1. KMP Algorithm
Code
Def compute_prefix_function (p ):
M = len (p)
Pi = [0] * m
K = 0
For q in range (1, m ):
While k> 0 and p [k]! = P [q]:
K = pi [k-1]
If p [k] = p [q]:
K = k + 1
Pi [q] = k
Return pi
Def kmp_matcher (t, p ):
N = len (t)
M = len (p)
Pi = compute_prefix_function (p)
Q = 0
For I in range (n ):
While q> 0 and p [q]! = T [I]:
Q = pi [q-1]
If p [q] = t [I]:
Q = q + 1
If q = m:
Return I-m + 1
Return-1
2. BM algorithm example
Code
Def BoyerMooreHorspool (pattern, text ):
M = len (pattern)
N = len (text)
If m> n: return-1
Skip = []
For k in range (256): skip. append (m)
For k in range (m-1): skip [ord (pattern [k])] = m-k-1
Skip = tuple (skip)
K = m-1
While k <n:
J = m-1; I = k
While j> = 0 and text [I] = pattern [j]:
J-= 1; I-= 1
If j =-1: return I + 1
K + = skip [ord (text [k])]
Return-1
If _ name _ = '_ main __':
Text = "this is the string to search in"
Pattern = ""
S = BoyerMooreHorspool (pattern, text)
Print 'text: ', Text
Print 'pattern', Pattern
If s>-1:
Print 'pattern' + Pattern + '\ "found at position', s
These two algorithms are mainly used for string matching. Online comments said that the BM performance is better than KMP, and I have not verified it. You can test it with cProfile another day.
Ps: Today we use these two algorithms to find the last line of string in the 69K document. KMP uses 0.053 CPU times and BM only uses 0.025 CPU times.

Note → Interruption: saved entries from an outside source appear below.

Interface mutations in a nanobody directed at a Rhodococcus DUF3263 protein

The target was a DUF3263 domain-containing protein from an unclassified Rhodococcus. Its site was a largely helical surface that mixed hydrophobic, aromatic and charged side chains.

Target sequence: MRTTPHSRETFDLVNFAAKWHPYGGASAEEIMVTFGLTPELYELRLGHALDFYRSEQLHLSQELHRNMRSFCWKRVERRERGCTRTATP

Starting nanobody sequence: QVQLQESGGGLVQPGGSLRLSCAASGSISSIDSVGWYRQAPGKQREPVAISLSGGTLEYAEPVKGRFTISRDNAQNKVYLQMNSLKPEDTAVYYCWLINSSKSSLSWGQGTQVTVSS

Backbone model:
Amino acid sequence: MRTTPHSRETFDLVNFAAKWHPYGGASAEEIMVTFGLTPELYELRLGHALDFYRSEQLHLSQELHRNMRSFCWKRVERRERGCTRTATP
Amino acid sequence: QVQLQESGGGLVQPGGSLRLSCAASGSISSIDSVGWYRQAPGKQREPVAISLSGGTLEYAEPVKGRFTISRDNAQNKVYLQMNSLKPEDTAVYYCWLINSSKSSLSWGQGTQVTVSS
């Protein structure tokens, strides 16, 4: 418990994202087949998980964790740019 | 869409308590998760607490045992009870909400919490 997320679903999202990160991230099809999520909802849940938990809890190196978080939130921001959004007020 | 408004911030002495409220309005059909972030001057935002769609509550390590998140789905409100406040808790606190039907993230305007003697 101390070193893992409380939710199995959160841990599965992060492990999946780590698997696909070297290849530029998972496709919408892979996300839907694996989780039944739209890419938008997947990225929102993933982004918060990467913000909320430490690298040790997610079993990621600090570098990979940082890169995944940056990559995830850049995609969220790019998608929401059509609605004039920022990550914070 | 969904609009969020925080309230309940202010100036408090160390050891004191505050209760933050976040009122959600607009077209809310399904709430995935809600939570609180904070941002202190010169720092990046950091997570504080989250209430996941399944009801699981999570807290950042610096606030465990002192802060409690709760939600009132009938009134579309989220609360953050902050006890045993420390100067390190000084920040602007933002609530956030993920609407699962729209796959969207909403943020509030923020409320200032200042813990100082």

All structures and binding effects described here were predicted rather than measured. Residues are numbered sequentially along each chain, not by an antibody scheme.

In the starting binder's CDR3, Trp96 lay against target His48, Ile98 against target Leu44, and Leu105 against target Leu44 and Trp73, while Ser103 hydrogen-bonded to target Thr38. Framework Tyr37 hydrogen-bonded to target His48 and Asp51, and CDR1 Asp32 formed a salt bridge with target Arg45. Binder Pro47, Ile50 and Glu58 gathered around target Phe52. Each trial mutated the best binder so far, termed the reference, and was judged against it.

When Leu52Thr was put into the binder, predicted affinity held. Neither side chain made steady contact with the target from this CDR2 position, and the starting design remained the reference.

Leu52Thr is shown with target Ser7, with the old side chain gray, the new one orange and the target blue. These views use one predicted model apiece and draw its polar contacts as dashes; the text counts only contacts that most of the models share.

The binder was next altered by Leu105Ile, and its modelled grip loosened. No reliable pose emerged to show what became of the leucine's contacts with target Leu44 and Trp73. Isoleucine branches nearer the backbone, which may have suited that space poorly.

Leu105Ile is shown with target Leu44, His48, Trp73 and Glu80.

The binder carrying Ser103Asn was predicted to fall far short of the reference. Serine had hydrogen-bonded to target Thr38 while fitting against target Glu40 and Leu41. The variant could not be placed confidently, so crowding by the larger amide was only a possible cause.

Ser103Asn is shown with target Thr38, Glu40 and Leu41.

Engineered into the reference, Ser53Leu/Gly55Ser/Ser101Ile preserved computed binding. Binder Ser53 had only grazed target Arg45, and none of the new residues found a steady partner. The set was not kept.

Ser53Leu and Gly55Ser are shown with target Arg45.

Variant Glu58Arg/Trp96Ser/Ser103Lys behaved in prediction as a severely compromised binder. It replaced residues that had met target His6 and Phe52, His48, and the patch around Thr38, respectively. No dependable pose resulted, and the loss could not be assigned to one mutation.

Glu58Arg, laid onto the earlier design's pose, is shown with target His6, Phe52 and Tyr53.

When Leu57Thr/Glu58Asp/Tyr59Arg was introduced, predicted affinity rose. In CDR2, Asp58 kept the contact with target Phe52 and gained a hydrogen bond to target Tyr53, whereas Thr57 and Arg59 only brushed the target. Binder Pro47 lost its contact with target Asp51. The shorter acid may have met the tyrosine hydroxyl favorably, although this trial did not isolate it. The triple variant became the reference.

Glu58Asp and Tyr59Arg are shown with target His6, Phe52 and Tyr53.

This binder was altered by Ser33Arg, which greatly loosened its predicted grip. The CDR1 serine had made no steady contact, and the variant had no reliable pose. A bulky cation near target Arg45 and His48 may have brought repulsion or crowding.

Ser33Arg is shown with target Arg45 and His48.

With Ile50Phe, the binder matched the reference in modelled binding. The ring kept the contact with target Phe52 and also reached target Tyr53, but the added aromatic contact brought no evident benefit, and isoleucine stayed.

In fact, I would like to take a look at the Sunday algorithm. It is said that it is an improvement of BM, improving a lot of performance. After studying the algorithm, there is more human nature. But now there is no python implementation on the Internet, so try another one in the next day.